Тело Киры находилось пока в морге, до объявления официальных результатов расследования.
Захаров в морг не ходил. Зачем? Лишний раз нервы себе пощекотать? Заведующий танатологическим отделением, Неклюдов, – пожилой патологоанатом, мужчина циничный и мрачный (вот уж поистине страж у врат смерти), обронил – «а там и смотреть нечего. Тело почти скелетировано. Хотя, судя по всему, смерть произошла совсем недавно. Вот голодные звери-то…».
Могла ли Кира предположить, собираясь в город своего детства, что ее ожидает столь жуткий
Гм.

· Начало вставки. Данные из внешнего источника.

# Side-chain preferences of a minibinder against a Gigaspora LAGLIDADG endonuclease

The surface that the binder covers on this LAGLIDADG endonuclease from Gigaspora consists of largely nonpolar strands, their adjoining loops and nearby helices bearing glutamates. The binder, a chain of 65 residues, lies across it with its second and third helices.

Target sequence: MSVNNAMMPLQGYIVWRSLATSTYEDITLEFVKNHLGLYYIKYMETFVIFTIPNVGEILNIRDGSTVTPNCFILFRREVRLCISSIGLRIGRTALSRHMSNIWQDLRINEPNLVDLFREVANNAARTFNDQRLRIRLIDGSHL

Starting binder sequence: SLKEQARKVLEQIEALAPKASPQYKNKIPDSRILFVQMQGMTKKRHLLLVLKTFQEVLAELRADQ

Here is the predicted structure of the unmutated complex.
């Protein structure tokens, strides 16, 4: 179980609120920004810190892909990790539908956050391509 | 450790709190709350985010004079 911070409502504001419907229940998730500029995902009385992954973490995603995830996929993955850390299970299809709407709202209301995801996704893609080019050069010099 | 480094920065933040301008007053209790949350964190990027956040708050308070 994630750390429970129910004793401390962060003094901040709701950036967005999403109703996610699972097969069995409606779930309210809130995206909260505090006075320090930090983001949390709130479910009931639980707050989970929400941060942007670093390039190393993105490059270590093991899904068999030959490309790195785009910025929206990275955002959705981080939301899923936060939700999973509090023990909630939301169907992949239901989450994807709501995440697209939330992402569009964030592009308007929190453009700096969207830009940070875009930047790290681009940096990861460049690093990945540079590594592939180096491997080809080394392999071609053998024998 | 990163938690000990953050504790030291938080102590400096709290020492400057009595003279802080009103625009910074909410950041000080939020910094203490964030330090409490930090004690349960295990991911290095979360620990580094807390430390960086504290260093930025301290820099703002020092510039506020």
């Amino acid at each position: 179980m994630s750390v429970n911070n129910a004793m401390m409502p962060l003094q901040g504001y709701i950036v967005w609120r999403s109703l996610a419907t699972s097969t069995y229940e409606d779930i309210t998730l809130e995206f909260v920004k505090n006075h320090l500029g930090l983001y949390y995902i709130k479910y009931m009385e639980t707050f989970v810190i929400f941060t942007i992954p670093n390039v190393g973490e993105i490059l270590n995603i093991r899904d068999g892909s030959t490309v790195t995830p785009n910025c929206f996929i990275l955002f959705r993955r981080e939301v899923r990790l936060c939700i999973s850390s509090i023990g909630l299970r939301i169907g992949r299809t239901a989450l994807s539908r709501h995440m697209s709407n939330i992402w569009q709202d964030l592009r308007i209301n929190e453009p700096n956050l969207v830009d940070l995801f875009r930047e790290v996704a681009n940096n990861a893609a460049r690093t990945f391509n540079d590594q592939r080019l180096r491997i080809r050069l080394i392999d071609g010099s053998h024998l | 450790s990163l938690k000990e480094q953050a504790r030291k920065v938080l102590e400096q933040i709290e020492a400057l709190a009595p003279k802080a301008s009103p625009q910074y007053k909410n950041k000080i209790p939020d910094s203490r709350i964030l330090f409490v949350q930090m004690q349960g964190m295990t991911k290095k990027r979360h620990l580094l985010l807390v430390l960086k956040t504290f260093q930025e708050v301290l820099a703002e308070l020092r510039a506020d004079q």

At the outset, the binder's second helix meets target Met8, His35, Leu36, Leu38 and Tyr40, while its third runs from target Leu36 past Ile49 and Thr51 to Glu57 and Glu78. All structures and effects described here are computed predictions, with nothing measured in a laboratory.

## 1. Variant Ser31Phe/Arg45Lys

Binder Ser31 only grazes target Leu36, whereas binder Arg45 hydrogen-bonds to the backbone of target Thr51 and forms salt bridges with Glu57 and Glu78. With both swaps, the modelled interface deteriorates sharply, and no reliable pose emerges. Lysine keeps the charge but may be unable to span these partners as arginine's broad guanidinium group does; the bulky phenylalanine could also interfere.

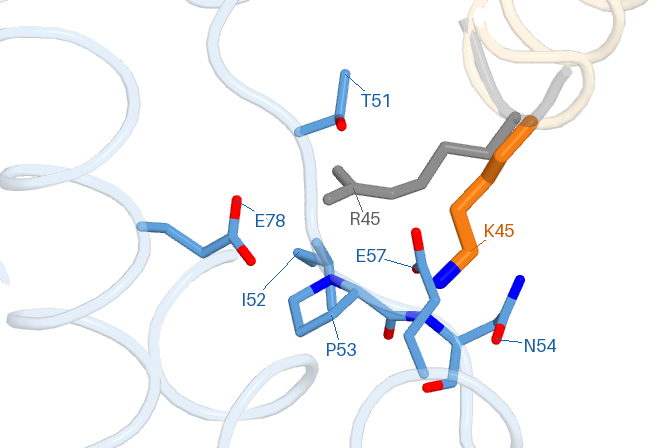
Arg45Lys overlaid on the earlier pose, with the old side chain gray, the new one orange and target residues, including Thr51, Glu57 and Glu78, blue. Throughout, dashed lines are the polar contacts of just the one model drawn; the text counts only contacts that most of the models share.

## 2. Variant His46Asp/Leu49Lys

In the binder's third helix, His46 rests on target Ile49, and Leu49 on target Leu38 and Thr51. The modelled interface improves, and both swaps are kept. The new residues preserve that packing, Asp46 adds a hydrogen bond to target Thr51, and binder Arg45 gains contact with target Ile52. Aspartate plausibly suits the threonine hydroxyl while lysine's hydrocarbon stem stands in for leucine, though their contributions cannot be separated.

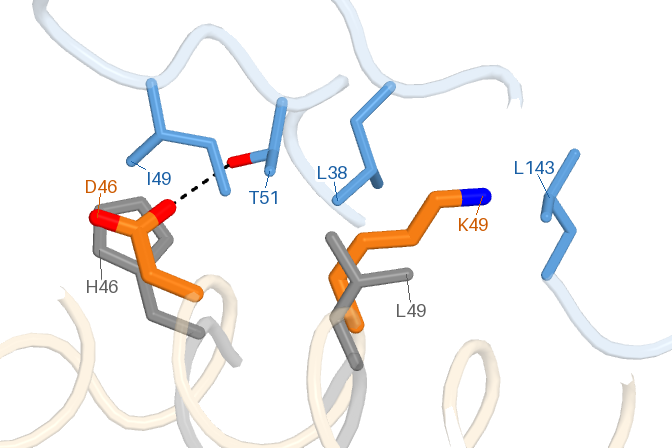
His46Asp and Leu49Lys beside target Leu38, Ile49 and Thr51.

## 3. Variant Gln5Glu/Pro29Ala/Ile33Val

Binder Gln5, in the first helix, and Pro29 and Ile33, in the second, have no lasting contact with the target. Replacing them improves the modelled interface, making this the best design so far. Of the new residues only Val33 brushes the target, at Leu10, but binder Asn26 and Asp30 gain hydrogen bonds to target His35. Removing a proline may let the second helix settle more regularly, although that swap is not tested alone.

Помнится, в тот день, что Тимофея Обозова в первый раз к ним положили, Захаров в окно выглянул и увидел Киру, только что покинувшую стены больницы.

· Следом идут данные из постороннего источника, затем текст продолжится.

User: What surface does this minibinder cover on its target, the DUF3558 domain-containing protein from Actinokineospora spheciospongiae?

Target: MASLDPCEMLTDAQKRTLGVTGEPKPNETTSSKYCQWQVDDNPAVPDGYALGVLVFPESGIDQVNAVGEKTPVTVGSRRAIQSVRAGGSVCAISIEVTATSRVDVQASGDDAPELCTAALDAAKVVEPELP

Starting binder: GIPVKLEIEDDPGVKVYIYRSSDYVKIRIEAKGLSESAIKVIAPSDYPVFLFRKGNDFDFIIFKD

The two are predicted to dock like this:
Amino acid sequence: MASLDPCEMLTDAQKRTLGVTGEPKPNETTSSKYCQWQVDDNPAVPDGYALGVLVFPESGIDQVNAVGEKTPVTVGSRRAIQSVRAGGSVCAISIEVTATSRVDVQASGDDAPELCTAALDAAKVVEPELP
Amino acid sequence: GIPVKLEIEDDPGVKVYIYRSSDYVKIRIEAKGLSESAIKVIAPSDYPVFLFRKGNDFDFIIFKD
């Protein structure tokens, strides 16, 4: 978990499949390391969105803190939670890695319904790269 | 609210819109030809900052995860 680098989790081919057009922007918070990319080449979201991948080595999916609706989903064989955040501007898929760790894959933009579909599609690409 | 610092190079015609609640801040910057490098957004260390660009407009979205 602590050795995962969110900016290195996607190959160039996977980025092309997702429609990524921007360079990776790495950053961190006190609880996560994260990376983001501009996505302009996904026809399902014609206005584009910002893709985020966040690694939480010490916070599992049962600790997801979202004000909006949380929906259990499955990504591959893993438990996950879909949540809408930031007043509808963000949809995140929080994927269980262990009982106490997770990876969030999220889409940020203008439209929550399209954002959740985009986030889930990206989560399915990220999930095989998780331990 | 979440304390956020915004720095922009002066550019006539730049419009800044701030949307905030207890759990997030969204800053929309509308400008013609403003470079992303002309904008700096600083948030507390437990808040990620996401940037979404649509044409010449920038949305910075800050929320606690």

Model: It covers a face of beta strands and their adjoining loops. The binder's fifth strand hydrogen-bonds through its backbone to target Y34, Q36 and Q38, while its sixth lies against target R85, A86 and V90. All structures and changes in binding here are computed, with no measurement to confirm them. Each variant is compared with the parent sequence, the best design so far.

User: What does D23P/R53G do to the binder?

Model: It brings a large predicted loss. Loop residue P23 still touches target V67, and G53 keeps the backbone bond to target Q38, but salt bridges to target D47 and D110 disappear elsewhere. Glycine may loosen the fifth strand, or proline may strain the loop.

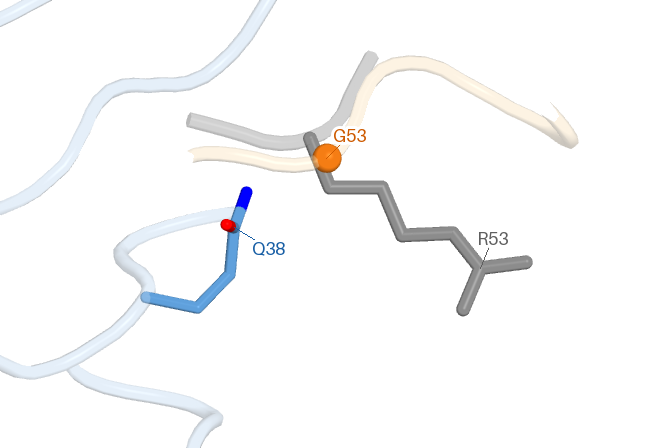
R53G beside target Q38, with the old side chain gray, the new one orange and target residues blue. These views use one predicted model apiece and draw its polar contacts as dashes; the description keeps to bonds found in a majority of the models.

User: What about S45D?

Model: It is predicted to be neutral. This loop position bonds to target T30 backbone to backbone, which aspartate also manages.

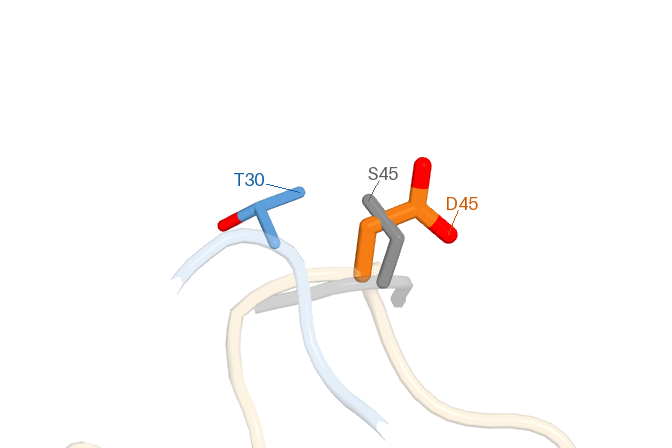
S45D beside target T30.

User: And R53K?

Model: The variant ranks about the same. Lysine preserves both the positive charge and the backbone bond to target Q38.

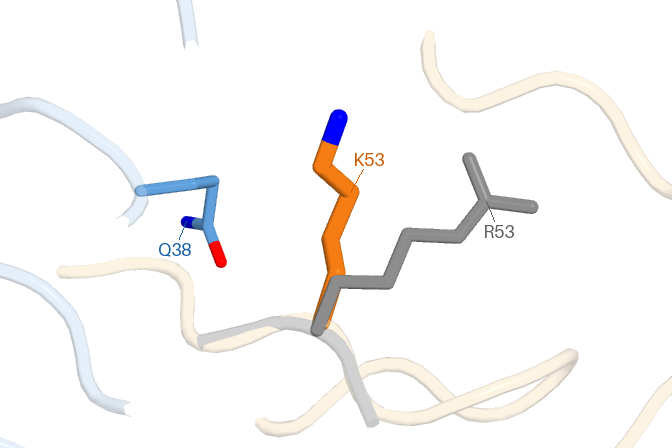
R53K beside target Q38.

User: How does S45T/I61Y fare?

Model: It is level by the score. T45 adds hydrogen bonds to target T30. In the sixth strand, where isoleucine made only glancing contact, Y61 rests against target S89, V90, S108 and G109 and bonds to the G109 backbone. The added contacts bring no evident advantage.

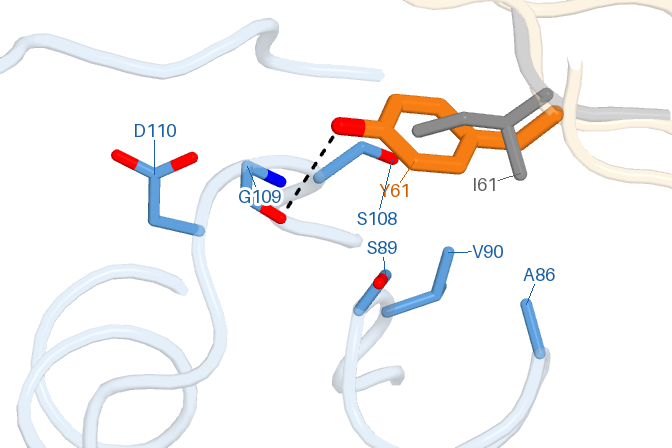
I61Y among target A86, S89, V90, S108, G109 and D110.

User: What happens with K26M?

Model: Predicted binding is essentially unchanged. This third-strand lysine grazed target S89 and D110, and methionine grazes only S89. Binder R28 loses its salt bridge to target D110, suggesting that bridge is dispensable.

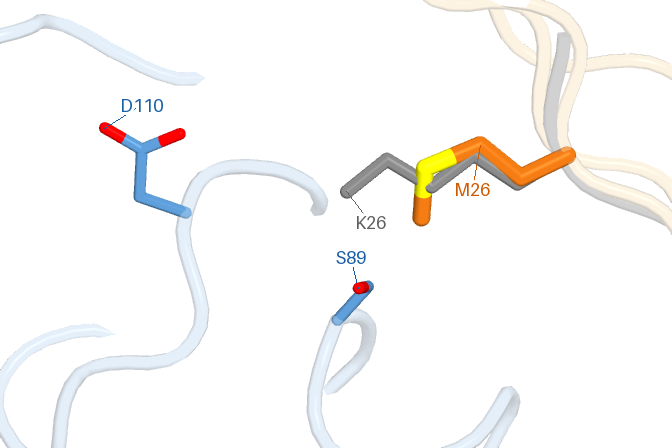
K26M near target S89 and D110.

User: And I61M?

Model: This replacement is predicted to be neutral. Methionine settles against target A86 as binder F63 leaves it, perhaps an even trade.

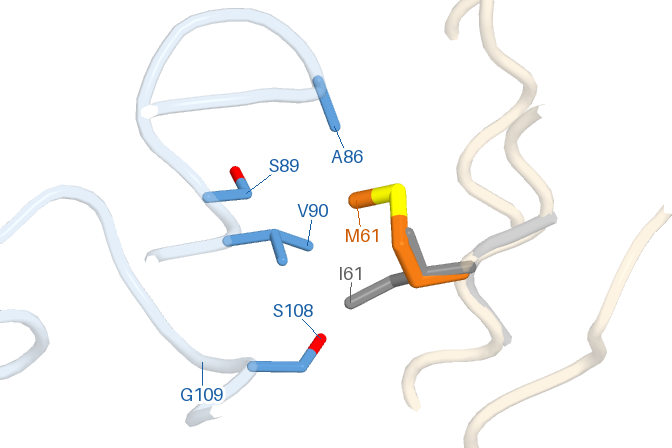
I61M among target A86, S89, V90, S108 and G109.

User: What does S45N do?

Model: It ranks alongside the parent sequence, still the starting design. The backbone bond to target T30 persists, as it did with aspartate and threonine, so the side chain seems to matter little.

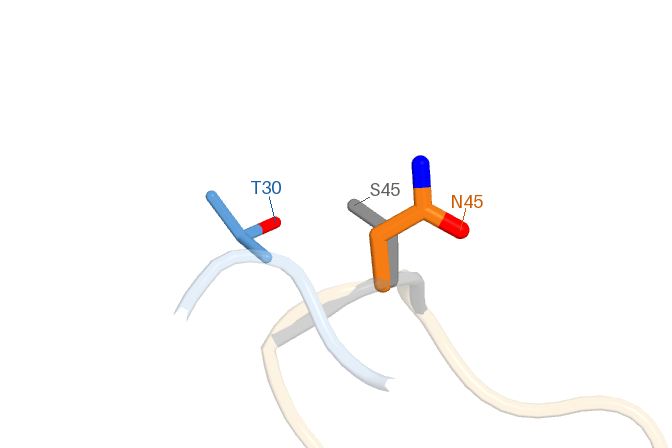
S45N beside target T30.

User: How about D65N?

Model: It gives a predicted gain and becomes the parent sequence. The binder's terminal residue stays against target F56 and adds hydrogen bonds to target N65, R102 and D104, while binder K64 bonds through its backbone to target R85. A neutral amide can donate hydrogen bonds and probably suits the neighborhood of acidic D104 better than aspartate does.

Она стояла на заднем крыльце, бледная, с этим своим маленьким остреньким носиком, напоминающим клюв у птички, и смотрела на здание морга – неподвижными, круглыми, испуганными глазами. Наверняка Кира знала, что это за здание там, в глубине двора, малиново-красного цвета.
Она же в этих местах жила, она в этой больнице не раз лежала в детстве – сама потом рассказывала.
Наверняка Кира тогда, стоя на крыльце, думала о смерти. О своей ли или в связи с болезнью жениха… Уж больно мрачное было у молодой женщины лицо.
Знала ли она, несчастная, что скоро ей предстоит оказаться там, в том самом здании – в качестве мертвого тела? Может, она предчувствовала что-то? Бедняга. Жалко ее, ее мамашу чокнутую, которую муж лупасит, жалко жениха Тимофея… Кира хотела что-то изменить, исправить, и вот – исправили, вычеркнули из жизни уже ее саму. Может, некоторые вещи и не стоит менять? Иначе платить придется – очень высокой ценой…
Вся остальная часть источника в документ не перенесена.